The Supreme Court has held that Bolam does not govern the standard of care demanded of a medical professional when explaining the risks to a patient. In the landmark case of Montgomery a different duty was imposed – medical professionals must ‘take reasonable care to ensure that the patient is aware of any material risks involved in any recommended treatment, and of any reasonable alternative or variant treatments’.

The Montgomery decision has been of great significance to doctors and their insurers, leading to substantial changes in the practice of medicine. Since the decision, commentators have speculated that it may be applied more widely. O’Hare represents the first major move in that direction.

Proper dialogue

In his judgment Kerr J extended the application of Montgomery to define the standard of care to be applied to the investment adviser explaining to a client the level of risk attached to an investment. In his view, ‘the required extent of communication between financial adviser and client to ensure the client understands the advice and risks attendant on a recommended investment’ is not governed by Bolam. There was, in Kerr J’s view, a direct analogy to the relationship between doctor and patient as ‘in the context of investment advice there must be proper dialogue and communication between adviser and client’.

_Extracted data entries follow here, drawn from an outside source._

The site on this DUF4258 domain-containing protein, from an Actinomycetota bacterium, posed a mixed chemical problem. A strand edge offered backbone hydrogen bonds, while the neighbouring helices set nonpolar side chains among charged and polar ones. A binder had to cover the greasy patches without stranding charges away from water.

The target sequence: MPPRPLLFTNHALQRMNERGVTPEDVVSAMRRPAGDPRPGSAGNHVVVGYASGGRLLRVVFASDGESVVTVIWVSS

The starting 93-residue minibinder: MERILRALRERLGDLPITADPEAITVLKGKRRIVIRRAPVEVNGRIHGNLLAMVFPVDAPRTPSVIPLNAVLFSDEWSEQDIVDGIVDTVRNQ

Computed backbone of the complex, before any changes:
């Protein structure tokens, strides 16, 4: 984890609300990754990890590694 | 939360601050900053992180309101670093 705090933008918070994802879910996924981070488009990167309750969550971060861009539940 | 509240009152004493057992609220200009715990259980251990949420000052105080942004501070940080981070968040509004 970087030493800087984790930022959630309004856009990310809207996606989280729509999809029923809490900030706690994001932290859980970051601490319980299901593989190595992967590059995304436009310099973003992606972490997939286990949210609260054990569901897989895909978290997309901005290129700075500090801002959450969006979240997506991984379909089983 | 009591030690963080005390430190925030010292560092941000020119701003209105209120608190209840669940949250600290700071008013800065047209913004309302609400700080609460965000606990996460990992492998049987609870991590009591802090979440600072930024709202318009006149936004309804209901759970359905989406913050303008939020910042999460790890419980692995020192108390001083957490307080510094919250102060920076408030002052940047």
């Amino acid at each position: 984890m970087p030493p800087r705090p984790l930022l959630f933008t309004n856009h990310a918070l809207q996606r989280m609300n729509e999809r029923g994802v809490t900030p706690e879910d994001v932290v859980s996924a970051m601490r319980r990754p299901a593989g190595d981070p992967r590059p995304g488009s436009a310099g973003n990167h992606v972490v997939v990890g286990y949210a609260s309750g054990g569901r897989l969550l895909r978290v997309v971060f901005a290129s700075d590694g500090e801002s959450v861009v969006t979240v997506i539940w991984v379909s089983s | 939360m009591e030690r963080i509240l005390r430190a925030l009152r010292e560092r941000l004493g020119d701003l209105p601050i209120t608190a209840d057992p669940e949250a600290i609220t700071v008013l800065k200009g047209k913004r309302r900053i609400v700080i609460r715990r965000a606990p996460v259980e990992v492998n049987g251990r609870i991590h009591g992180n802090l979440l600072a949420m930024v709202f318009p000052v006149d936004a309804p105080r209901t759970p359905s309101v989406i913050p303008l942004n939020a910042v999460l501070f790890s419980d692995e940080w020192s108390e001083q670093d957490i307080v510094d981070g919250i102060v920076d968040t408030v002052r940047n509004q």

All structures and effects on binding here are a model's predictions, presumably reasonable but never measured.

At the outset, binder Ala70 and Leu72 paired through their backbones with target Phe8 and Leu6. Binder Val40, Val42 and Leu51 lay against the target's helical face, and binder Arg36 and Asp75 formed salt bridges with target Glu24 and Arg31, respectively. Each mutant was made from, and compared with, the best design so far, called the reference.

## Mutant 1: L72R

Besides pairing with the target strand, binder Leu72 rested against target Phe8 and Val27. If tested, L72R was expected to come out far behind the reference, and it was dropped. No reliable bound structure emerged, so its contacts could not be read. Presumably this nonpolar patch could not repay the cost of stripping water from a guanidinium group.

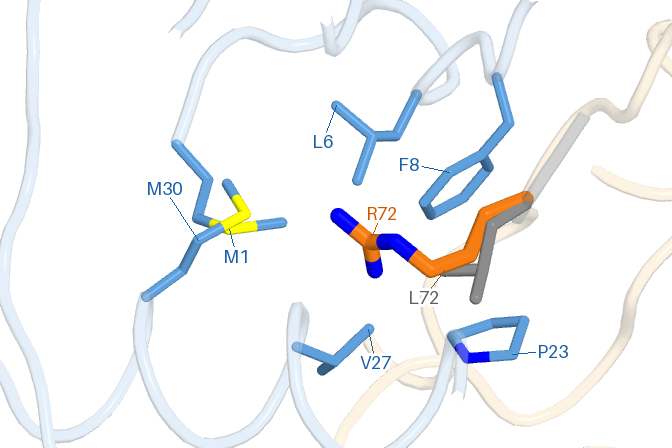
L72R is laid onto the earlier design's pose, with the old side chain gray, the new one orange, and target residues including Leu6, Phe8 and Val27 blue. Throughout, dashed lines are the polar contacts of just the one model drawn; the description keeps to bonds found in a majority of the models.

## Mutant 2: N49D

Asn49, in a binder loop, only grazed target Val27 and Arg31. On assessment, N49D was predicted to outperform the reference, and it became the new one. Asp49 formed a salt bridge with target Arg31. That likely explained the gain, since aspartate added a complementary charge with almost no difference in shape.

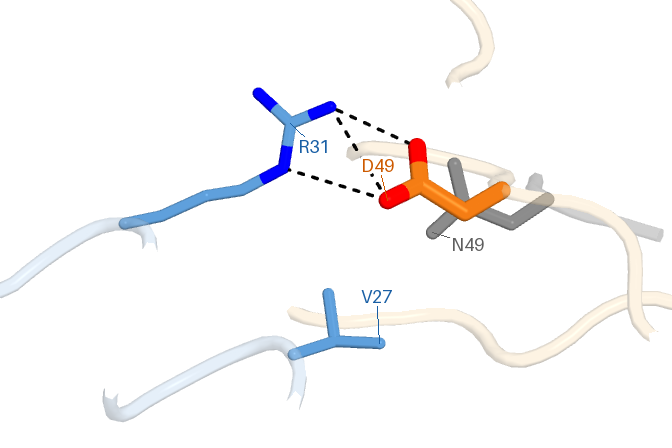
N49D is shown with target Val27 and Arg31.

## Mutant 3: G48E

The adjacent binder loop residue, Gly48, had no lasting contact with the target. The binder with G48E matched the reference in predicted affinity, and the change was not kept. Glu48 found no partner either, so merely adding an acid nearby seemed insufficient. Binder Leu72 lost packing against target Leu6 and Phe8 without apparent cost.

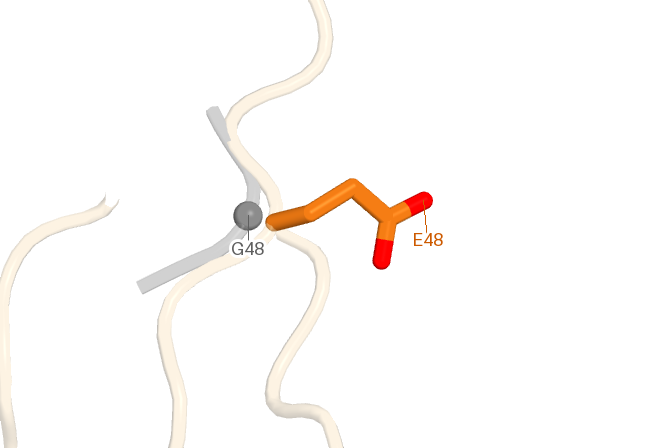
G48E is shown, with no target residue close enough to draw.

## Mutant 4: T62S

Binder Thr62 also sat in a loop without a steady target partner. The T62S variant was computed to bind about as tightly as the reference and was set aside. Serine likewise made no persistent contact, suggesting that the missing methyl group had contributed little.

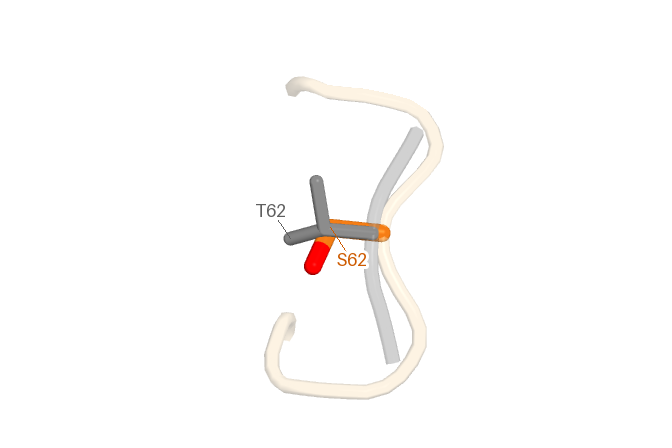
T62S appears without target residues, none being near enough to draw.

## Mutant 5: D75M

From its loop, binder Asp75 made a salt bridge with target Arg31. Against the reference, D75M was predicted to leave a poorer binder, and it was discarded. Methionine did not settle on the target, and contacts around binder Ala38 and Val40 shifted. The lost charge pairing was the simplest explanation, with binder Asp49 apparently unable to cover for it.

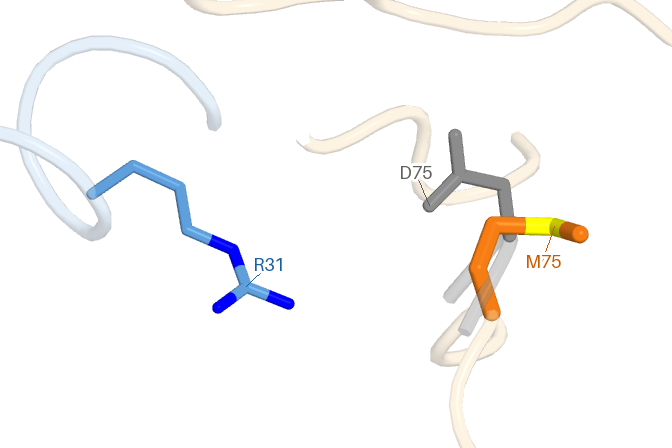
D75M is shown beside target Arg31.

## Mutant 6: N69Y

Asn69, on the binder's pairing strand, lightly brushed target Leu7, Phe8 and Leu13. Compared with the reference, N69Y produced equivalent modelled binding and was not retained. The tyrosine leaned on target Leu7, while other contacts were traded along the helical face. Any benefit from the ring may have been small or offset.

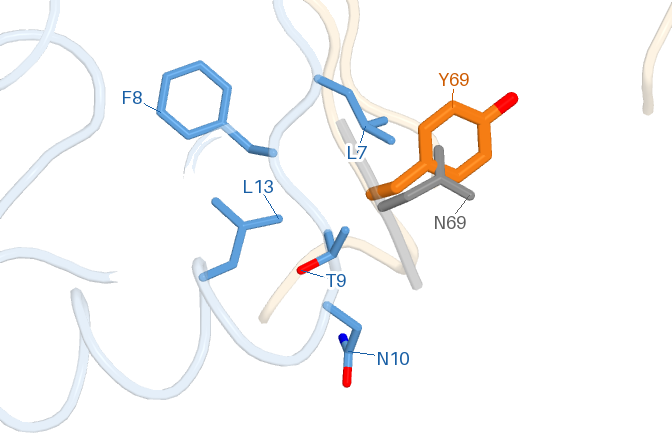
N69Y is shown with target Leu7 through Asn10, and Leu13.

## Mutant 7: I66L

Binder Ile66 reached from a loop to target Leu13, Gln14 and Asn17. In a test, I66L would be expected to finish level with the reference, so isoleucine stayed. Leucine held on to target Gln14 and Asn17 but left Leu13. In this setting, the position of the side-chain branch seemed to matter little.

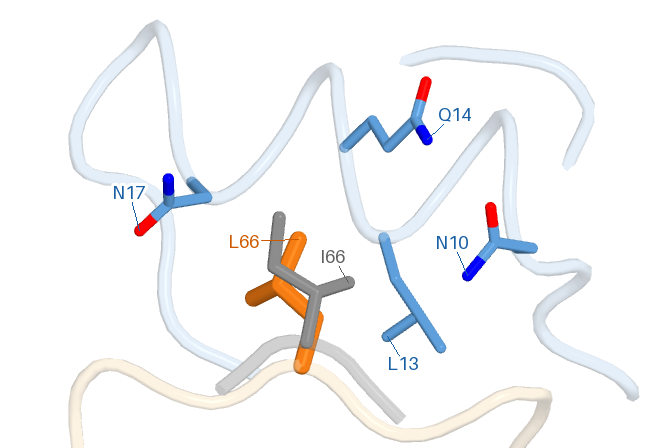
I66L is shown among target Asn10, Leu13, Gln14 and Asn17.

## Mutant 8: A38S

Further, since there is little consensus within the financial services industry on how to treat risk appetite there was no generally accepted and responsible practice by which to apply the Bolam test. Instead, as the conduct of business regulatory regime mandates investment advisers properly to explain risk to their clients before they take a decision, and that is ‘strong evidence of what the common law requires’, Kerr J imposed the Montgomery standard. When advising its clients on the investments, Coutts fell under a duty to take reasonable care to ensure the clients were aware of the risks they were considering.

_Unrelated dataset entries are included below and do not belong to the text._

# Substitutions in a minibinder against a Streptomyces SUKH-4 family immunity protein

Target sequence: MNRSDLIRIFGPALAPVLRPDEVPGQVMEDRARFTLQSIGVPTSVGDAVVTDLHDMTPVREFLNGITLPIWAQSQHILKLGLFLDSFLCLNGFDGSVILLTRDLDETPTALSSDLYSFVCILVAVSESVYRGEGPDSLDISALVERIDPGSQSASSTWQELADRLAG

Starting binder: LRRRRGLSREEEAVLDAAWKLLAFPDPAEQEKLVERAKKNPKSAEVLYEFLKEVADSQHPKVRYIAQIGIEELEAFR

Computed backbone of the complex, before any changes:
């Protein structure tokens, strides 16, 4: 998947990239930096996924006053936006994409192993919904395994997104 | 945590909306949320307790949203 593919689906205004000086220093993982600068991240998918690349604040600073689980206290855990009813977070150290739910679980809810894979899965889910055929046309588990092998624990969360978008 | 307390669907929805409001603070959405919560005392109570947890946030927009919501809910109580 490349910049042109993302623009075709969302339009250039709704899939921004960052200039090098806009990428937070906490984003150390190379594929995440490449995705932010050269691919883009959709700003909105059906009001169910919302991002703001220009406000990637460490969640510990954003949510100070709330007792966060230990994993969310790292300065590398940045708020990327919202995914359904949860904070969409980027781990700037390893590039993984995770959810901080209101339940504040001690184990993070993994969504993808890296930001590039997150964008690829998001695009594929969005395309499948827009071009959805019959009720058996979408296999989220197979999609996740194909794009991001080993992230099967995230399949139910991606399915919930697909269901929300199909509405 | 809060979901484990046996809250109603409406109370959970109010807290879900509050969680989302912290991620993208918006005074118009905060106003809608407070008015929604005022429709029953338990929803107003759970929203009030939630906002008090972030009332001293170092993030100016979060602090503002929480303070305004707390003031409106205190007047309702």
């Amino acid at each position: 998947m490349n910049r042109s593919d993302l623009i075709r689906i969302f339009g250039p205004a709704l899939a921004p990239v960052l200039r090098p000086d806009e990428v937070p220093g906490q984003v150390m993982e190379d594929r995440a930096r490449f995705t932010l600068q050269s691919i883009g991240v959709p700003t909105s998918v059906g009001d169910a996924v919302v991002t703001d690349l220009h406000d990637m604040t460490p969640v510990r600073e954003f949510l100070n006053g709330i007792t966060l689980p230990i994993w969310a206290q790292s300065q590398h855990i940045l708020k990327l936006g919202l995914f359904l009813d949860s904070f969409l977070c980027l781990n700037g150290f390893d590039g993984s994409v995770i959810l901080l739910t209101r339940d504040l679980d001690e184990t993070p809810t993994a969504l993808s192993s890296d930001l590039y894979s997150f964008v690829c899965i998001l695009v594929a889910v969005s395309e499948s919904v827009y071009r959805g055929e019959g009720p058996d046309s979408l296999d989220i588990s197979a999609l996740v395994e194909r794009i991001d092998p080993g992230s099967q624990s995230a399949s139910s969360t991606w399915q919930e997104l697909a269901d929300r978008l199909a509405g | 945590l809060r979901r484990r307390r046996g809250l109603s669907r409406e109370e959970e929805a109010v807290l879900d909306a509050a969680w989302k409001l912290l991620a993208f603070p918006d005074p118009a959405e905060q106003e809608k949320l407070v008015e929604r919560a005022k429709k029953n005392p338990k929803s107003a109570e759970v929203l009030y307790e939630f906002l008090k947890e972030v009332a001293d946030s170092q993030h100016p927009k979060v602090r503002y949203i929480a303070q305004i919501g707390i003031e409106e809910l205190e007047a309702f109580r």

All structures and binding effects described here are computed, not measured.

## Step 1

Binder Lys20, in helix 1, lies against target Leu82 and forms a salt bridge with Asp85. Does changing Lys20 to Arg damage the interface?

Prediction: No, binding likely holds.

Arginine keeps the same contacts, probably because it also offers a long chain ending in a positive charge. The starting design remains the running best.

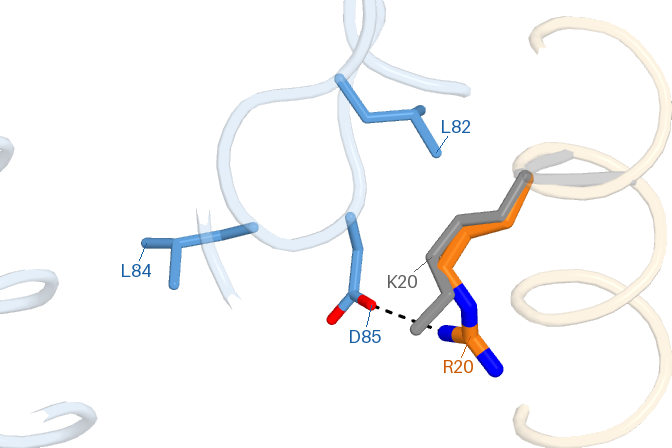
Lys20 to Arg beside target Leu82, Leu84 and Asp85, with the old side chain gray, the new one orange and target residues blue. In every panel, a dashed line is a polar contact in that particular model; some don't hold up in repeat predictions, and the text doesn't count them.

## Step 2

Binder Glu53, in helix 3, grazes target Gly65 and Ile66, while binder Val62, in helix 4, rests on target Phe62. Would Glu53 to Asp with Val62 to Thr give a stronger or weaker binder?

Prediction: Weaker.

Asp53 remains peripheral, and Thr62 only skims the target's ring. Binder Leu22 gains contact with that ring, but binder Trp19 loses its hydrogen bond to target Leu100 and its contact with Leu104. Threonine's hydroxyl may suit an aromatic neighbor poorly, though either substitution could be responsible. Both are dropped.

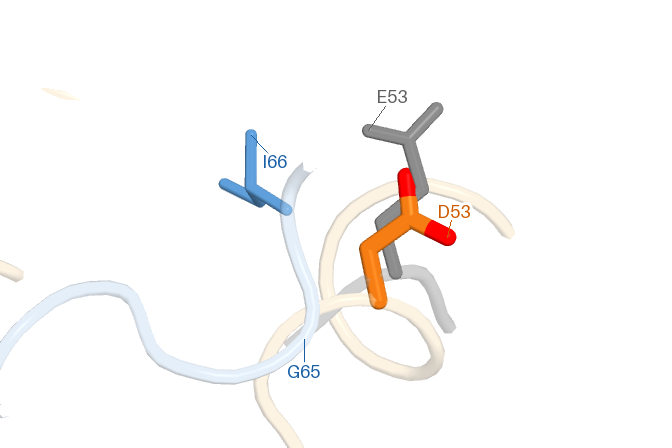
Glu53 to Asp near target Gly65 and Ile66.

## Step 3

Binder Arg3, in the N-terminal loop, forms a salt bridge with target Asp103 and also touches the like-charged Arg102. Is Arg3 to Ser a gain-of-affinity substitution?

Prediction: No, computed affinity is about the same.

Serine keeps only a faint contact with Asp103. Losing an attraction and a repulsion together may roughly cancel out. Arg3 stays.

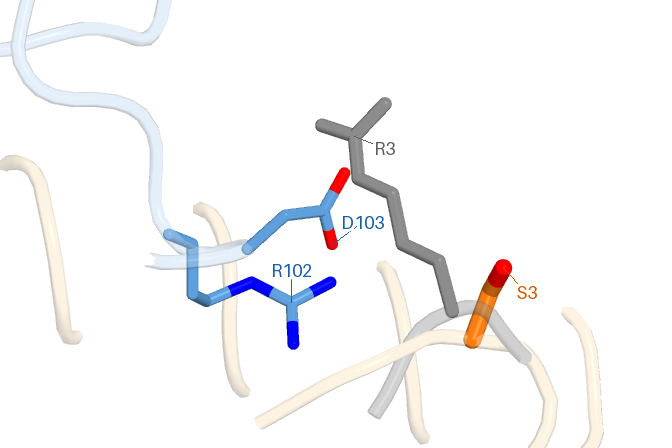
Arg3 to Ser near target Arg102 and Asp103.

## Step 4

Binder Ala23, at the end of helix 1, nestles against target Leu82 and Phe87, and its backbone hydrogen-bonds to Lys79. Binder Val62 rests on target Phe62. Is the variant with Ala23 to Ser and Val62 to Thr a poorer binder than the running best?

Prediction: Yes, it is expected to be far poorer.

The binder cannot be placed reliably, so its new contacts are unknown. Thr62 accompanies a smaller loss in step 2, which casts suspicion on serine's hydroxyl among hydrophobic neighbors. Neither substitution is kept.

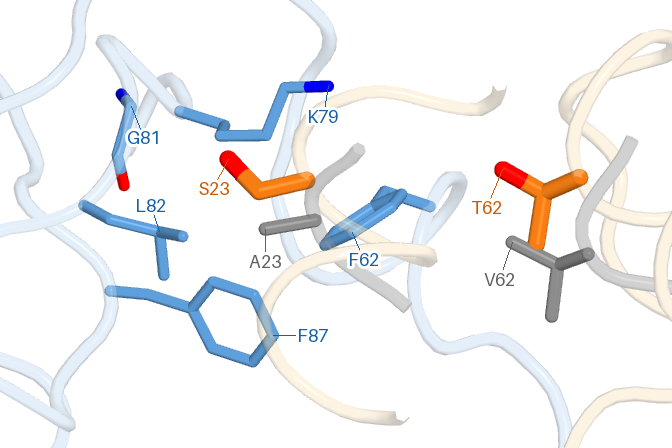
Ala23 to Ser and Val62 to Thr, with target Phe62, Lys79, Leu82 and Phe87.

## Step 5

Ultimately, Kerr J decided Coutts had taken reasonable care to make sure the clients were aware of the risks and the claim failed. It remains to be seen, however, whether Montgomery will continue to be applied to cases involving financial professionals. Such an extension may for a time be restricted to cases with similar facts, but in the medium term it is probable that the Montgomery standard of care will become the appropriate one for cases involving advice on risk given by all professionals who must ensure ‘proper dialogue and communication between adviser and client’. If that is the approach taken by the courts then the decision will be of very broad significance, particularly to negligence claims against solicitors.